One of the first things that Lully and Beauchamps worked together on was Les Fêtes de l'Amour et de Bacchus, which they called opéra-ballet. The opéra-ballet is a form of lyric theatre in which singing and dancing were presented as equal partners in lavish and spectacular stagings. The Les Fêtes de l'Amour et de Bacchus, one of their first and most famous collaborations, consisted of excerpts from court ballets linked by new entrées stages by Beauchamps. Customarily, King Louis and courtiers danced in the court ballets; however, in this new form of entertainment, the opéra-ballet, all of the dancers were professionals. Beauchamps not only collaborated with Lully, but he also had the great privilege to partner with Molière during his lifetime.

Beauchamps also originated the Beauchamp–Feuillet notation, which provided detailed indications of the tract of a dance and the related footwork.

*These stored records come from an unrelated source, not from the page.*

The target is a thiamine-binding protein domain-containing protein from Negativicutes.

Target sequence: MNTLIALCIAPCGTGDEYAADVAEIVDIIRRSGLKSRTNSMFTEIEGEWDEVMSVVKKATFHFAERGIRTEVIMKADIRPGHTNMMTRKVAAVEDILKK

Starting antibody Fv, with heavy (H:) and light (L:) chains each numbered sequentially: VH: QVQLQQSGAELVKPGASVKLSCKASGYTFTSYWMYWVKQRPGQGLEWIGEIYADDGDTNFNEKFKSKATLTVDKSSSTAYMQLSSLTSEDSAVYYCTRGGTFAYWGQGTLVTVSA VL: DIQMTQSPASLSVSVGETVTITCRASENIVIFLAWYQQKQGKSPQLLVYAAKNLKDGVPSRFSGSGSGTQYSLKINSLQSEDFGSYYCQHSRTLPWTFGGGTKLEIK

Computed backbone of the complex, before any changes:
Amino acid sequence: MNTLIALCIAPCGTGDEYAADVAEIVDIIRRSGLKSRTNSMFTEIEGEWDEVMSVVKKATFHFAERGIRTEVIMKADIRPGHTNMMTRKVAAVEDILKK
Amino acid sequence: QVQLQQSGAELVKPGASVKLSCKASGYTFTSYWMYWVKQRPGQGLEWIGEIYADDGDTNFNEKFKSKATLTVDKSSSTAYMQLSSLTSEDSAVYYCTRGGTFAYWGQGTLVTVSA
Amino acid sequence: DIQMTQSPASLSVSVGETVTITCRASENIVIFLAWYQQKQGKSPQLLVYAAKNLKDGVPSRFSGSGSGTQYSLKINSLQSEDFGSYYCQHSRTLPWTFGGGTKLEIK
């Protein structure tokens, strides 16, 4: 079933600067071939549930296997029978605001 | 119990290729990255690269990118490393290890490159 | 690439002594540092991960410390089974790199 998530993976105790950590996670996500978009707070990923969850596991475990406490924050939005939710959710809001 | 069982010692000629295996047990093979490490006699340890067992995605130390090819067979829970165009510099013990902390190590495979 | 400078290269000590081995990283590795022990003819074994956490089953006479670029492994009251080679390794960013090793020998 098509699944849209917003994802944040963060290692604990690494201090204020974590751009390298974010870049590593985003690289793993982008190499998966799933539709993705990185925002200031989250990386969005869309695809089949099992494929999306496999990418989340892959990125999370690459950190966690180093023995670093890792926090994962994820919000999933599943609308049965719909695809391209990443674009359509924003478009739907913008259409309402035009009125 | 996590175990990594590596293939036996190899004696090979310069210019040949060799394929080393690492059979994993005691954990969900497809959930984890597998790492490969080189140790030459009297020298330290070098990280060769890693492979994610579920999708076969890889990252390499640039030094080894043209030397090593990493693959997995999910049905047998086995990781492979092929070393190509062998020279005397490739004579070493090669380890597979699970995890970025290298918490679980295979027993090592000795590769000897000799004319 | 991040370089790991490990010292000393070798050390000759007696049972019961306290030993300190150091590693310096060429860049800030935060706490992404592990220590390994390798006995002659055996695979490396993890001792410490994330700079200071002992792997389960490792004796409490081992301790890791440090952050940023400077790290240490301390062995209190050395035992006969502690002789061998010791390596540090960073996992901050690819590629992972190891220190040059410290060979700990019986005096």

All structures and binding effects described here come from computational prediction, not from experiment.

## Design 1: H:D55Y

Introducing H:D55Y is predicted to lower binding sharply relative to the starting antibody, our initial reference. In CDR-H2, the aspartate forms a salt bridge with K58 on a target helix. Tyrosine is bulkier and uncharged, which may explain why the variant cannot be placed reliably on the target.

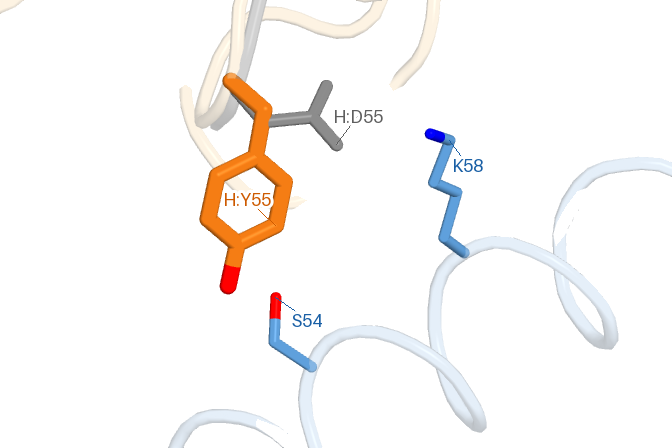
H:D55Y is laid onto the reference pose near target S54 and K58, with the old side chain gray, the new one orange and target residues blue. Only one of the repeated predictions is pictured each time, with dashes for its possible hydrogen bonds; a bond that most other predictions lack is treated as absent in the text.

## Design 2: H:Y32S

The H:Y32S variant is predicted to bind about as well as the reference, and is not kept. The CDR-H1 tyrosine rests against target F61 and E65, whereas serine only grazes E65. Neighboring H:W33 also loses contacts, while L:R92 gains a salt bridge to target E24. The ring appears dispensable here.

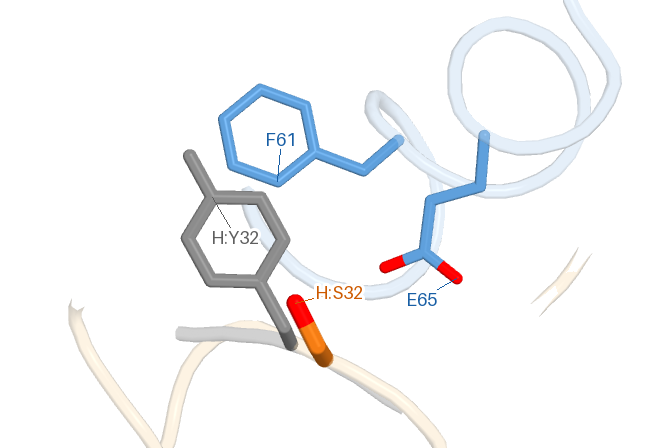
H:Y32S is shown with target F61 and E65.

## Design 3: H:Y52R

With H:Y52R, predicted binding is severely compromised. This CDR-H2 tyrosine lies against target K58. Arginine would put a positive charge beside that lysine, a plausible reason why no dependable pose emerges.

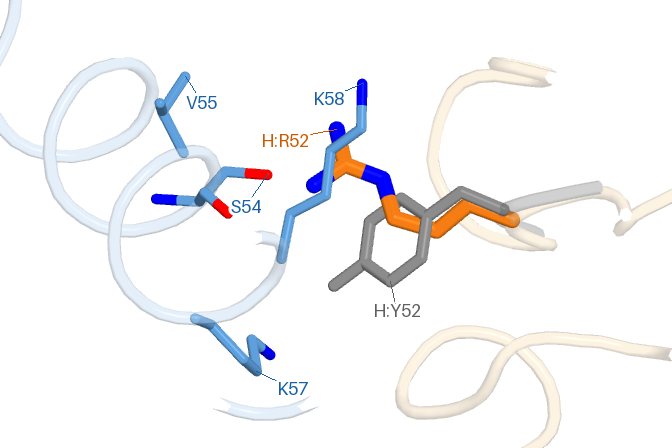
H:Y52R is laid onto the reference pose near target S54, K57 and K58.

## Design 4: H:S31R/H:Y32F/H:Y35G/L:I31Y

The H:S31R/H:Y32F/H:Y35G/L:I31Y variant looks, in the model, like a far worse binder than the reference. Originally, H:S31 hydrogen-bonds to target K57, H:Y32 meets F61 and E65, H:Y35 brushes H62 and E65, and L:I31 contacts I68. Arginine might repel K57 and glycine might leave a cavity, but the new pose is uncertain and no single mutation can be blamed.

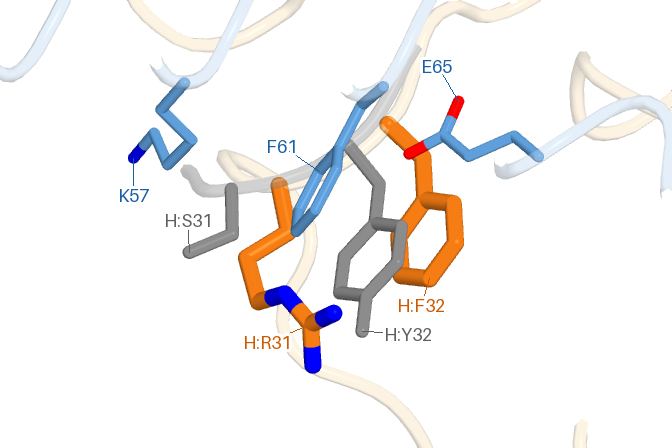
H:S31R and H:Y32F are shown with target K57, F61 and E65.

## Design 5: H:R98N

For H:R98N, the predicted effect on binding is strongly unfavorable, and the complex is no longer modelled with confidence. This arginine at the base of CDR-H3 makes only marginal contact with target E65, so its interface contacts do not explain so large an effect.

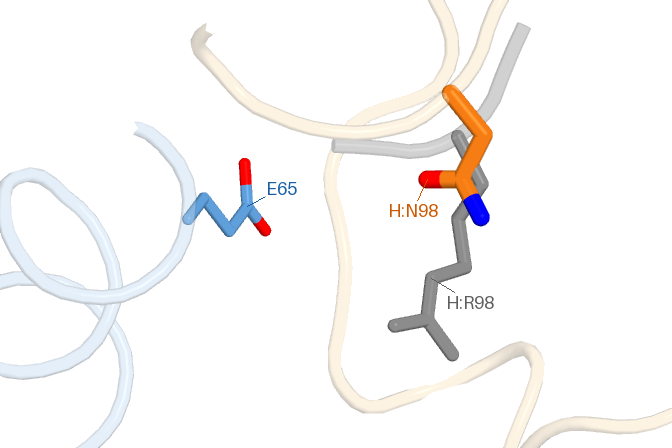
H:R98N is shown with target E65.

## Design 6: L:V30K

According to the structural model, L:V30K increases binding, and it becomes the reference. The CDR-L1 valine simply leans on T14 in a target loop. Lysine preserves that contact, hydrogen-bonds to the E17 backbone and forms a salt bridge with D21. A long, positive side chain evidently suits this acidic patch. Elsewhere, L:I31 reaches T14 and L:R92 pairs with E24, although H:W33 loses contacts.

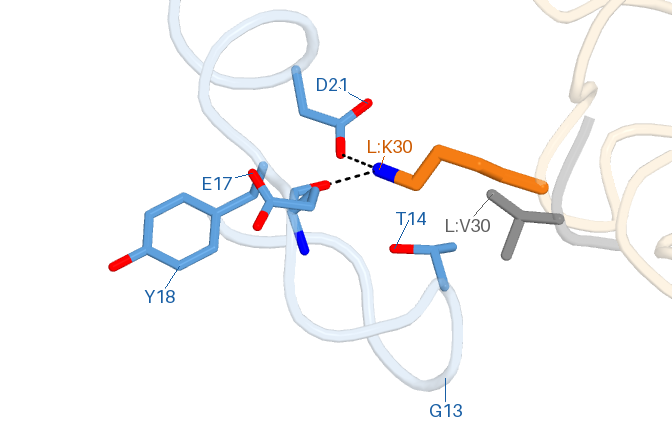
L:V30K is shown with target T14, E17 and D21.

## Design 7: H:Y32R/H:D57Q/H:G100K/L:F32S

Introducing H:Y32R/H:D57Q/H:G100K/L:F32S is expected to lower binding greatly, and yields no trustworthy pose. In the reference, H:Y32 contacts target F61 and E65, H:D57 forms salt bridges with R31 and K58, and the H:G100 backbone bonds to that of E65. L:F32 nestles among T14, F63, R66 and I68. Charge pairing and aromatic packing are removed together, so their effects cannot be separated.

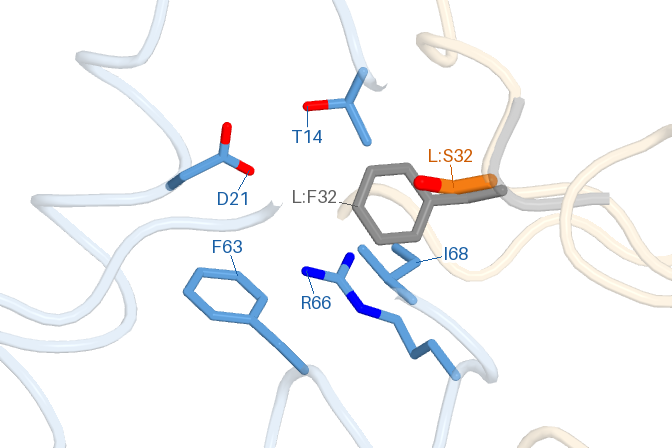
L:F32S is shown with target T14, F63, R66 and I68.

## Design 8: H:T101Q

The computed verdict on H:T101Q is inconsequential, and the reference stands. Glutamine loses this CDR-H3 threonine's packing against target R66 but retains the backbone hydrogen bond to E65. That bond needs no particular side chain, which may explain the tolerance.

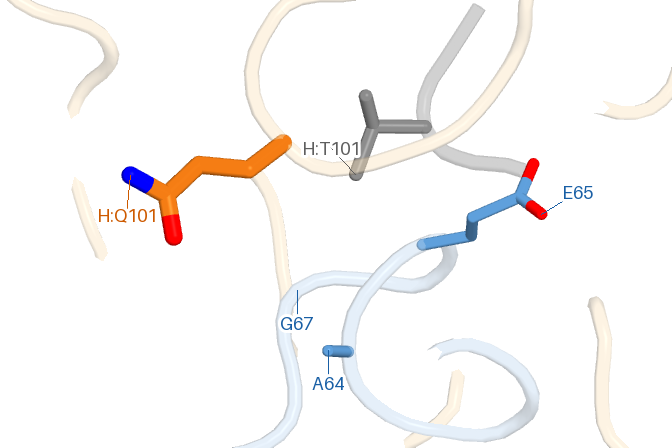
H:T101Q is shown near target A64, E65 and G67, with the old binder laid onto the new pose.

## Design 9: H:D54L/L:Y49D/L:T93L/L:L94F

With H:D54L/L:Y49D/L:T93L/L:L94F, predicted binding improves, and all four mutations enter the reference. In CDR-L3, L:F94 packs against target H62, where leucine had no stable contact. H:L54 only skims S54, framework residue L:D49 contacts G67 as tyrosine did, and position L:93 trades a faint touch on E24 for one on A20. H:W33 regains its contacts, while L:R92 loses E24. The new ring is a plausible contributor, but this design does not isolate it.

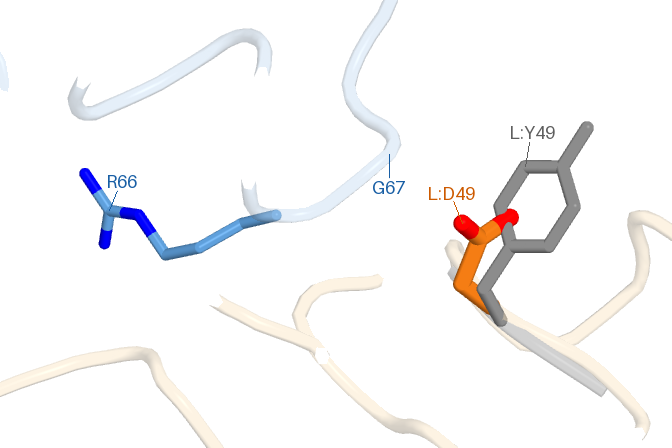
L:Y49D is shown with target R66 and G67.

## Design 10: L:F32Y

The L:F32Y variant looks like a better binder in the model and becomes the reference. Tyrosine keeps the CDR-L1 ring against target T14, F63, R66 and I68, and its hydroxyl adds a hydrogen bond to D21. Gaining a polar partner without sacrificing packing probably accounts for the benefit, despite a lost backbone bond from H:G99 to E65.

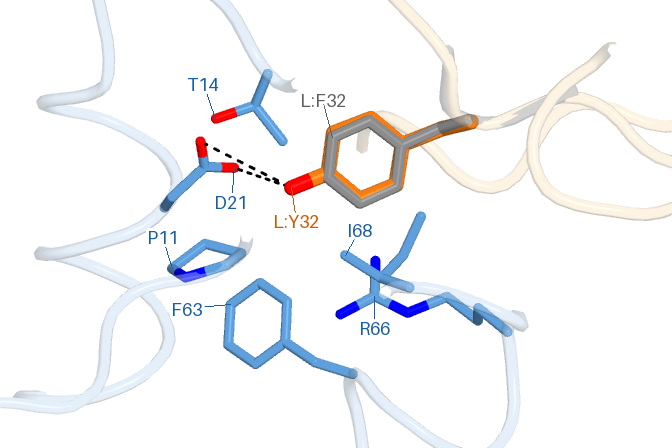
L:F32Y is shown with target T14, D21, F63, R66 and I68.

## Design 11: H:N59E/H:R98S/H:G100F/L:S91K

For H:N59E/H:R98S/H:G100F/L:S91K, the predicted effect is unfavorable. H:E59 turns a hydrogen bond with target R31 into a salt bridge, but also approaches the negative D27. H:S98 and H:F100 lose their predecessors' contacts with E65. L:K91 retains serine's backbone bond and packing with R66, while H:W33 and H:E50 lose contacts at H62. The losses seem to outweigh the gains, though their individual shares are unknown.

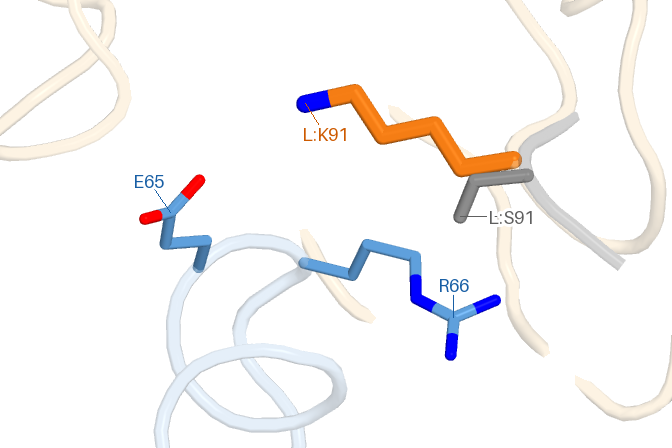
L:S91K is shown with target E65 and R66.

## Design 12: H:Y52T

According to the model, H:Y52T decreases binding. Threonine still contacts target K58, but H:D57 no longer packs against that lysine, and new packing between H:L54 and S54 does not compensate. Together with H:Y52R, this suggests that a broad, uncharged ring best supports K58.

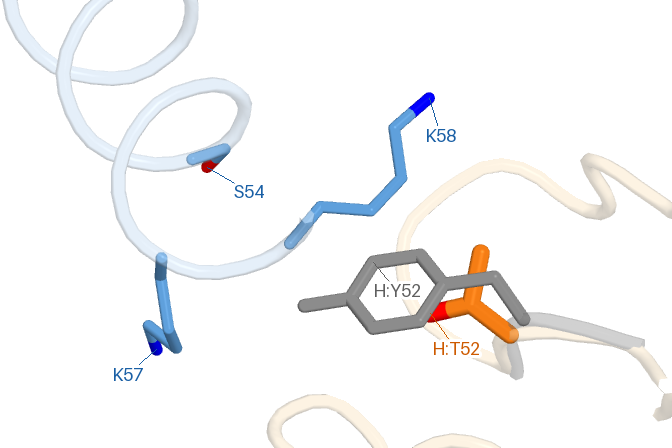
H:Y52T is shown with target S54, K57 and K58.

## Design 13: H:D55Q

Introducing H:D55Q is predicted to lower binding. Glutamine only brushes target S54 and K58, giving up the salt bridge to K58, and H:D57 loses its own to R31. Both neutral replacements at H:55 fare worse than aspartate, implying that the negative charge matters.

Starting in 1700, hundreds of social and theatrical dances were recorded and widely published in this form. Although this has been superseded in modern times by even more expressive notations, the notation is sufficiently detailed that, along with contemporary dancing manuals, these dances can be reconstructed today

== Molière ==
Molière was a well-known comedic playwright during that time period. He and Beauchamps collaborated for the first time in 1661, which resulted in the invention of comédie-ballet. His invention of comedies-ballets was said to be an accident. He was invited to set both a play and court ballet in honor of Louis XIV, but was short of dancers and decided to combined the two productions together. This resulted in Les Facheux in 1661. This and the following comédie-ballets were considered the most important advance in baroque dance since the development of Renaissance geometric figures. One of the most famous of these types of performances was Le Bourgeois gentilhomme, which is still performed today and continues to entertain audiences. The idea behind a comédie-ballet was a combination of spoken scenes separated by balletic interludes; it is the roots for today's musical theatre. Many of Molière's ballets were performed by Louis XIV. According to Susan Au, the king's farewell performance was Molière's Les Amants magnifiques in 1670. Not only were these types of performances popular in the courts, but they helped transition from courtiers being the dancers to using actors and professional dancers, soon to be known as ballerinas. The comédie-ballets helped to bring understanding between the court and the commoners as the transition from court ballets to a more common place ballet occurred.

With Molière writing the dialogue and directing, Beauchamps choreographing the ballet interludes, and Lully composing the music and overseeing the coming together of all the dancers and actors, these three men worked together to create many pieces of art for King Louis XIV.